**WHAT IS BEING ASKED**
Scan the data below and pick out the lines containing the word "lies".

--- LISTED RECORDS Enclosed Below ---

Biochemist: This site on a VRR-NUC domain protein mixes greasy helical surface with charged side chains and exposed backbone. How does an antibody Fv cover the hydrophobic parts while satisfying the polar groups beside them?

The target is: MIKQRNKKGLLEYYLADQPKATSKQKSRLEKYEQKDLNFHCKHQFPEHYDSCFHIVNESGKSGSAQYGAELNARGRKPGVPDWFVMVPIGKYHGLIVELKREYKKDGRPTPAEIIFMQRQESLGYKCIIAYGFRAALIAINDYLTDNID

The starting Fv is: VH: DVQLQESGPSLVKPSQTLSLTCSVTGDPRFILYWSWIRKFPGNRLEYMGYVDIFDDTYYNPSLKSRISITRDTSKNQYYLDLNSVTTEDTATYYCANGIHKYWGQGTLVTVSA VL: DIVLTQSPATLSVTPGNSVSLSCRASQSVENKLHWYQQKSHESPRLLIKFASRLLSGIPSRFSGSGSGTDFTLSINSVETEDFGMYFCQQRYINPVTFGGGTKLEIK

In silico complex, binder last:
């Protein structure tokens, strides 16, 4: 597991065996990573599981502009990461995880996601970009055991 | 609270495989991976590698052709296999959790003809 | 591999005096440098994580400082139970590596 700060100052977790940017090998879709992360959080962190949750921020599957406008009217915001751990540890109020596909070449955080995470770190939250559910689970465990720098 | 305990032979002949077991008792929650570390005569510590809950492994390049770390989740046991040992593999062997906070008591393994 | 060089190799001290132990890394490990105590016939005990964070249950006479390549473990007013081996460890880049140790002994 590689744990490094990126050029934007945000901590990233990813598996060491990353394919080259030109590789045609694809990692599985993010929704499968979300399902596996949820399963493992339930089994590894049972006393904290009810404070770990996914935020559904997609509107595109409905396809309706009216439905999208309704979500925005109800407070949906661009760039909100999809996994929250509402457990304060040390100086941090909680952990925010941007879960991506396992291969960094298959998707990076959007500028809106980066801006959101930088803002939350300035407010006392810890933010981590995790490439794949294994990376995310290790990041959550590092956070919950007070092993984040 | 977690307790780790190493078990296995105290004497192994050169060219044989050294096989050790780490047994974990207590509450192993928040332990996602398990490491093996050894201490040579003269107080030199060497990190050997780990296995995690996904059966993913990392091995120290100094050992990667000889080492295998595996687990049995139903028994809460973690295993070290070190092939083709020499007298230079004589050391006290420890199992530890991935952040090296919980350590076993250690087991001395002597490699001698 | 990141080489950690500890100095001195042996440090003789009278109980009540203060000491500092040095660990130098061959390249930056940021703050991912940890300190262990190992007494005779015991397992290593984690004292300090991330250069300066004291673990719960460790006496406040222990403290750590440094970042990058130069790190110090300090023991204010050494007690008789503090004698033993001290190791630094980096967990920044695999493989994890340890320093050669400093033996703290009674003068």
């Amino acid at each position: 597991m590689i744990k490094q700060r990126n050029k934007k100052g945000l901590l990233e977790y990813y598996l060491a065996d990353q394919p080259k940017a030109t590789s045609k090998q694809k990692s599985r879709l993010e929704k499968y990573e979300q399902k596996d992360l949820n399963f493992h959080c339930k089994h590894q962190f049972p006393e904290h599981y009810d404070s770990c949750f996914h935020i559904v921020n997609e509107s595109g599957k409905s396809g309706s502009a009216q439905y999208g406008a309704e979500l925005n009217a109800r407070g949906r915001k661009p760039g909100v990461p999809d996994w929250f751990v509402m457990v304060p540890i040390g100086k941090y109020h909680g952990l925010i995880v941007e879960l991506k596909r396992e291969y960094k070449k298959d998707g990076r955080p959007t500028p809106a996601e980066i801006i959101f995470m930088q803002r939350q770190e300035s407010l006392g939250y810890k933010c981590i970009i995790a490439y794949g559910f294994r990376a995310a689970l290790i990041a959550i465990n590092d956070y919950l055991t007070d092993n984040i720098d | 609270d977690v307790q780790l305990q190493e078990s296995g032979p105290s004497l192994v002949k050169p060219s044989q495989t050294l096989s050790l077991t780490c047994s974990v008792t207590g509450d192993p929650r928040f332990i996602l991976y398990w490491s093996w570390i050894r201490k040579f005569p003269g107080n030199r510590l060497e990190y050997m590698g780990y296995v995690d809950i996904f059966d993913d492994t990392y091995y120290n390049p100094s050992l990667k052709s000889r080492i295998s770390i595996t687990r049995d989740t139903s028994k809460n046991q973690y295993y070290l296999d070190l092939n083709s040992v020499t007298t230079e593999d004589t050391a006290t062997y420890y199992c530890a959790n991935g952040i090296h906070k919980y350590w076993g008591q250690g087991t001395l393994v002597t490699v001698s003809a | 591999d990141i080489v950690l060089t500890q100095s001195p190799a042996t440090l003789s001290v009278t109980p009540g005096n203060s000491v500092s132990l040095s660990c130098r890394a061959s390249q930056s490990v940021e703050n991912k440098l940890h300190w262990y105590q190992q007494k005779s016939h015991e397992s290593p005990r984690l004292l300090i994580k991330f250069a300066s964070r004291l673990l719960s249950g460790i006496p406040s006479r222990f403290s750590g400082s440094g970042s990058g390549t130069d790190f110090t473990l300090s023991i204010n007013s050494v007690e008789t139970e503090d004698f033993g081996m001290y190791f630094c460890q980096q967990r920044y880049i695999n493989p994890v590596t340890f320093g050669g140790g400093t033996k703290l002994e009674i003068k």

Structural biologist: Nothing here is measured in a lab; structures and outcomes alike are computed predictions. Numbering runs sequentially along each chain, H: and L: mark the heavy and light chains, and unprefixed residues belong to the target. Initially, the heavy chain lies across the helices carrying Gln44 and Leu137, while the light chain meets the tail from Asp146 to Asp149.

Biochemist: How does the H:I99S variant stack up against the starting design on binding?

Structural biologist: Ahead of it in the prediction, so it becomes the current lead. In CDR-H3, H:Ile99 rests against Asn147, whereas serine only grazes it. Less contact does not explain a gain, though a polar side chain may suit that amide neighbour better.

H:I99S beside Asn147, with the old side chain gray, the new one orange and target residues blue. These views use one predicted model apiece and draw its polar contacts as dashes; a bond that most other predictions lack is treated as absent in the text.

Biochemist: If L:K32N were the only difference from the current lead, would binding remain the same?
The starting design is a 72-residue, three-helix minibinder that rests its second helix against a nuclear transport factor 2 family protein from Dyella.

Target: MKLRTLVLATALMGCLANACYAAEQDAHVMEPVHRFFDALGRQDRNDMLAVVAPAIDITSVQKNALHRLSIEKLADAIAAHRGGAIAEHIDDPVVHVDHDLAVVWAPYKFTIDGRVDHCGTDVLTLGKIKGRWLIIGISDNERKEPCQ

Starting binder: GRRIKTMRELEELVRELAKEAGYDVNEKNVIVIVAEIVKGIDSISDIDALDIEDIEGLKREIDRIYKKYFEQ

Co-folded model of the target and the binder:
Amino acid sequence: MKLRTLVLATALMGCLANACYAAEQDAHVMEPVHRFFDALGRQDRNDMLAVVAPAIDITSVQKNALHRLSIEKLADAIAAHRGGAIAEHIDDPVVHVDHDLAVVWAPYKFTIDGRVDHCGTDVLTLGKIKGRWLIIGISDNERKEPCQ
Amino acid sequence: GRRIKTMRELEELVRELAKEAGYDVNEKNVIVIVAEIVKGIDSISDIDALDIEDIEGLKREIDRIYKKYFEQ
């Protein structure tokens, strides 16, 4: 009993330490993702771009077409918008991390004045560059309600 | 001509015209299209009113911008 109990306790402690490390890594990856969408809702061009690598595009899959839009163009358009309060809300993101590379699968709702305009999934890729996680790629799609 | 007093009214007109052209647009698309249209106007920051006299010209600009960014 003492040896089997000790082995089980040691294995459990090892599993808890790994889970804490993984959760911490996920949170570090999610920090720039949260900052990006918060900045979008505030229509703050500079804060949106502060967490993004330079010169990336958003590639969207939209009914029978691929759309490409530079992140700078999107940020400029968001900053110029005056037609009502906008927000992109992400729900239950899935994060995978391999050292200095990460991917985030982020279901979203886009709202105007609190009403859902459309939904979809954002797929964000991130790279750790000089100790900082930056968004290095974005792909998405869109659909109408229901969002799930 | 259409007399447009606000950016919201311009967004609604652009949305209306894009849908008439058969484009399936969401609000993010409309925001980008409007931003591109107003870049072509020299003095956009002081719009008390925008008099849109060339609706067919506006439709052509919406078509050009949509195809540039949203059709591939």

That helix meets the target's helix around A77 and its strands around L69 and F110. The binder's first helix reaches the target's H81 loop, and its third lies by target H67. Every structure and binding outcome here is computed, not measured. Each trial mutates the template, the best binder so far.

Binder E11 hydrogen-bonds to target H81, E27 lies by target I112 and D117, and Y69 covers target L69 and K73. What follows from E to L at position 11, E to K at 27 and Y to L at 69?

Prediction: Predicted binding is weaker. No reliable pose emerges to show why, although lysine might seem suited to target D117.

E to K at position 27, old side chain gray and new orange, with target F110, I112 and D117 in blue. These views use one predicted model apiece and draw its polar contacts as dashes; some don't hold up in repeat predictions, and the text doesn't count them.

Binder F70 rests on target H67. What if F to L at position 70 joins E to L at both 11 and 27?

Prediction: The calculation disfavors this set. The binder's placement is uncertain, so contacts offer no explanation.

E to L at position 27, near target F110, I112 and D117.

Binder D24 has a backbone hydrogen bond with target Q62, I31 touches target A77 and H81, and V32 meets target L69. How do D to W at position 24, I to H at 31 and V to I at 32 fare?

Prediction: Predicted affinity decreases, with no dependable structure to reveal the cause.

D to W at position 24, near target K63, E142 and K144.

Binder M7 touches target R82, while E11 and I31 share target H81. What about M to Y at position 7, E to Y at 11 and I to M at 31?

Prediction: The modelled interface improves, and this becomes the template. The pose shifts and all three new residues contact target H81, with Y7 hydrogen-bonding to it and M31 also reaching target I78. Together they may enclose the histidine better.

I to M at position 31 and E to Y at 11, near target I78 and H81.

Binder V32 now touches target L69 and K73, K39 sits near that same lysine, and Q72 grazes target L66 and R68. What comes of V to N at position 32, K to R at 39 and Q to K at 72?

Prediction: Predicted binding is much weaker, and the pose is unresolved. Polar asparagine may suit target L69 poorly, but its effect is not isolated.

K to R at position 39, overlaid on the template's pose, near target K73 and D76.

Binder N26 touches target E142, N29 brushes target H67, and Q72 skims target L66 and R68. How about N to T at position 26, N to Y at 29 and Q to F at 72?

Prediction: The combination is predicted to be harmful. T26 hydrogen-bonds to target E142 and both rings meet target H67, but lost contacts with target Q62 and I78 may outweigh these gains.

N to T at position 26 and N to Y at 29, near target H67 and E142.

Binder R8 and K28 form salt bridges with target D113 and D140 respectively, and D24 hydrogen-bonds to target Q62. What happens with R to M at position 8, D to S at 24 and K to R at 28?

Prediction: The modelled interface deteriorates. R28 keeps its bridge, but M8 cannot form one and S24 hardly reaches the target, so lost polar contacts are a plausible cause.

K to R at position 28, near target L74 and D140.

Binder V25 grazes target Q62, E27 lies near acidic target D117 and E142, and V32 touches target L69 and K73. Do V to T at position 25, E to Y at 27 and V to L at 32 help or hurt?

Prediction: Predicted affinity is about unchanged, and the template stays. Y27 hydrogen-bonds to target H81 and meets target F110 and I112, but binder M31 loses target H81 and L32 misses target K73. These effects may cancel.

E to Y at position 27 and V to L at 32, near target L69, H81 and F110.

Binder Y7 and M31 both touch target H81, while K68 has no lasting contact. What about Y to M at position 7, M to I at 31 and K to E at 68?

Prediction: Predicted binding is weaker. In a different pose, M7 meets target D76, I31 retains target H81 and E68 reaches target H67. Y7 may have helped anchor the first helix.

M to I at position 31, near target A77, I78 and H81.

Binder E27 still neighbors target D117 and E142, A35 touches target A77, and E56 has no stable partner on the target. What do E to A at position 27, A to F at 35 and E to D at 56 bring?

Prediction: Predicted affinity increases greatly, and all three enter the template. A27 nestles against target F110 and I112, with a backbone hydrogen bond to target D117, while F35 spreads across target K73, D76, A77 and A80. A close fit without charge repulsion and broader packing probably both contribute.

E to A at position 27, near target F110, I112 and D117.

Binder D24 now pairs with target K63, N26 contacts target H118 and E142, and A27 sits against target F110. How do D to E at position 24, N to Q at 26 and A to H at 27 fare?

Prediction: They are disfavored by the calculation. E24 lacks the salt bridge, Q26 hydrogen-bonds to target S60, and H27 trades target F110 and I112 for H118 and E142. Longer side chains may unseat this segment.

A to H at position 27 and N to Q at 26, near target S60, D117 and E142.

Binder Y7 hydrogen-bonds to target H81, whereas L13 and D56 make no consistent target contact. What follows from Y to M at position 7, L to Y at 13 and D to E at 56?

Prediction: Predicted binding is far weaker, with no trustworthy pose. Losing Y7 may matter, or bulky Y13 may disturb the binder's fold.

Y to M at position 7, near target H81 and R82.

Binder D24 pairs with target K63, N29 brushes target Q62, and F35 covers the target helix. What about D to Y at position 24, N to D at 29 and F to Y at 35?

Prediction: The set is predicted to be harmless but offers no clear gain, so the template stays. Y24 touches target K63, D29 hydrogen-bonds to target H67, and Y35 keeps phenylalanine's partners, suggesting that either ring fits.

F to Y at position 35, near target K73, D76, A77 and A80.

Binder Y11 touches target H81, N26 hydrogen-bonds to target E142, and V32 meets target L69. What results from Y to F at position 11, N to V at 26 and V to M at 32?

--- End of Enclosed LISTED RECORDS ---

**SOLUTION**
Structural biologist: Nothing here is measured in a lab; structures and outcomes alike are computed predictions. Numbering runs sequentially along each chain, H: and L: mark the heavy and light chains, and unprefixed residues belong to the target. Initially, the heavy chain lies across the helices carrying Gln44 and Leu137, while the light chain meets the tail from Asp146 to Asp149.
That helix meets the target's helix around A77 and its strands around L69 and F110. The binder's first helix reaches the target's H81 loop, and its third lies by target H67. Every structure and binding outcome here is computed, not measured. Each trial mutates the template, the best binder so far.
Binder E11 hydrogen-bonds to target H81, E27 lies by target I112 and D117, and Y69 covers target L69 and K73. What follows from E to L at position 11, E to K at 27 and Y to L at 69?
Binder V25 grazes target Q62, E27 lies near acidic target D117 and E142, and V32 touches target L69 and K73. Do V to T at position 25, E to Y at 27 and V to L at 32 help or hurt?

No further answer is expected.